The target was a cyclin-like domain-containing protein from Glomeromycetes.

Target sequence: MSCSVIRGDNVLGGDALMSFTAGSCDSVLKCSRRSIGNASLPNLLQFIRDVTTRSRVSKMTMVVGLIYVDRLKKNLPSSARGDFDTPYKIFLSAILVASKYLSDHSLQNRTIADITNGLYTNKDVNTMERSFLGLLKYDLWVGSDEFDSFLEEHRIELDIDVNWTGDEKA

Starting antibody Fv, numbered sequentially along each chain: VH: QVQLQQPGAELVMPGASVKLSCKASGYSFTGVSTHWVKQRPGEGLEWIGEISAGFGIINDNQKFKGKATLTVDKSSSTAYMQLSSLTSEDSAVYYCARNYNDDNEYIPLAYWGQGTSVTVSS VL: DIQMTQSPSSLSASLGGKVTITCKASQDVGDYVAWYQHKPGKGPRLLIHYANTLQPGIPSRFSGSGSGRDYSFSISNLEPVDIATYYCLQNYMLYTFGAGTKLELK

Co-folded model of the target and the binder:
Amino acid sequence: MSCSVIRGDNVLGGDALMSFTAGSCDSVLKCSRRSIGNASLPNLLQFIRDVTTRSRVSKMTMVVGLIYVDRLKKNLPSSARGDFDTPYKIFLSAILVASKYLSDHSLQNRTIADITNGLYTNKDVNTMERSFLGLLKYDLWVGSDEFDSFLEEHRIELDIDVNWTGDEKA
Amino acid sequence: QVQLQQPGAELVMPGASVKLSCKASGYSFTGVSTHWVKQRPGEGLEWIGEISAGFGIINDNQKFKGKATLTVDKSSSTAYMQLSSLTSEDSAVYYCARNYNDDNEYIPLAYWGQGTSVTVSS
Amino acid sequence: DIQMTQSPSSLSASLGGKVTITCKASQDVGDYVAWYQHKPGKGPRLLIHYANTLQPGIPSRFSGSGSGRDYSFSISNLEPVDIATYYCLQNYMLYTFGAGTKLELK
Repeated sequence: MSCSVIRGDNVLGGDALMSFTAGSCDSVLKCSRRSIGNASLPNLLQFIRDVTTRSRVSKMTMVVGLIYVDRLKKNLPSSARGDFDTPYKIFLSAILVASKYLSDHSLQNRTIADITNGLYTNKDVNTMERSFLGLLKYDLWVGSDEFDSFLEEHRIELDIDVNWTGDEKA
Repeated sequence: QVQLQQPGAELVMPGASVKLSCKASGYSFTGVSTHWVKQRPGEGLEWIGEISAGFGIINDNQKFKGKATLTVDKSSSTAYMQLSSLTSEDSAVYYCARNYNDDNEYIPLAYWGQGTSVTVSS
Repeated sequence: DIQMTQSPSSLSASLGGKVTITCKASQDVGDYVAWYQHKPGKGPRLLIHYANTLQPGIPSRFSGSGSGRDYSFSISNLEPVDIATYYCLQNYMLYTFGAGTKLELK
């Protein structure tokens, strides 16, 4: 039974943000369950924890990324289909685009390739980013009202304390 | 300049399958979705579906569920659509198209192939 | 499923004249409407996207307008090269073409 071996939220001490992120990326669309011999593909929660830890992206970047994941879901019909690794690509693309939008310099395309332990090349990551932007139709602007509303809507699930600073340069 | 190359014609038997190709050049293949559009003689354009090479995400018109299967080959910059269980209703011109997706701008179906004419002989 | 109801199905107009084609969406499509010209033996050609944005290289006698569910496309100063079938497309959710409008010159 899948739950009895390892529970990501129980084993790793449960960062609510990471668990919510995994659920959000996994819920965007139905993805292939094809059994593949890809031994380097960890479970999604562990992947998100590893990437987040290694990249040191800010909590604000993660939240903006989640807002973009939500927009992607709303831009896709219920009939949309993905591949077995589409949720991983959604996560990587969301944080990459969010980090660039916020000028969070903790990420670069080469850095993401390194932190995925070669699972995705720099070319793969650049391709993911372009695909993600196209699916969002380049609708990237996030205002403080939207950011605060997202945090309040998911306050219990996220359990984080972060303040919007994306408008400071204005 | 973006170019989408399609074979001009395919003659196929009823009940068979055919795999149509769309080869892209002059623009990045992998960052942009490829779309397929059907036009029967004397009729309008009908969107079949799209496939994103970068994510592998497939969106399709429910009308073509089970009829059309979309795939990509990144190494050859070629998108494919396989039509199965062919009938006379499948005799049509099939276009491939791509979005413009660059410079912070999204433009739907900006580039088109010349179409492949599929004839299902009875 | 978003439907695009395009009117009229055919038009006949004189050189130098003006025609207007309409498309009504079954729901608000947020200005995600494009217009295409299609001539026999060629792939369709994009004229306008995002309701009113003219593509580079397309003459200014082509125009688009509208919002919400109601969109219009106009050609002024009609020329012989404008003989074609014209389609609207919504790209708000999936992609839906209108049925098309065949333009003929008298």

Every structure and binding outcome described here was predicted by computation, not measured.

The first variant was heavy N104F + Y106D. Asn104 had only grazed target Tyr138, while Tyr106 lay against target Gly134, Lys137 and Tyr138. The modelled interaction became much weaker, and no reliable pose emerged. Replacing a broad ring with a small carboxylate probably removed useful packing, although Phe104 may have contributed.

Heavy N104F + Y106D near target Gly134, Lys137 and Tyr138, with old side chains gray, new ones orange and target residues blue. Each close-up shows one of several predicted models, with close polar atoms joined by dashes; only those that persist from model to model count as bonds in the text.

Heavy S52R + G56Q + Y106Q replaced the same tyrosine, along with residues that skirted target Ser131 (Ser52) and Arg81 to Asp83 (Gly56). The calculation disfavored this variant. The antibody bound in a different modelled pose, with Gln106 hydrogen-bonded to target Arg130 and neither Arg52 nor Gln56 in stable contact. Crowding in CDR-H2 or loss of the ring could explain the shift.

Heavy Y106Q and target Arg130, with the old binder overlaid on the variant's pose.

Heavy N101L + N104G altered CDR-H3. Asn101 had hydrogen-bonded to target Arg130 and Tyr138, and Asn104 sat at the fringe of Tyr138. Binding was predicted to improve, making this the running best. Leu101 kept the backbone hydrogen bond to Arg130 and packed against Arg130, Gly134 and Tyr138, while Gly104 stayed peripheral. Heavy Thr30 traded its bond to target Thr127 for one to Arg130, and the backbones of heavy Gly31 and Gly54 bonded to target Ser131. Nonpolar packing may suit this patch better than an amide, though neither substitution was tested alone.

+ + + + + + +

> _THE TASK_
Select every line of the material above holding the word "binder" and copy it.

> _OUTPUT OF THE EXERCISE_
Co-folded model of the target and the binder:
Heavy Y106Q and target Arg130, with the old binder overlaid on the variant's pose.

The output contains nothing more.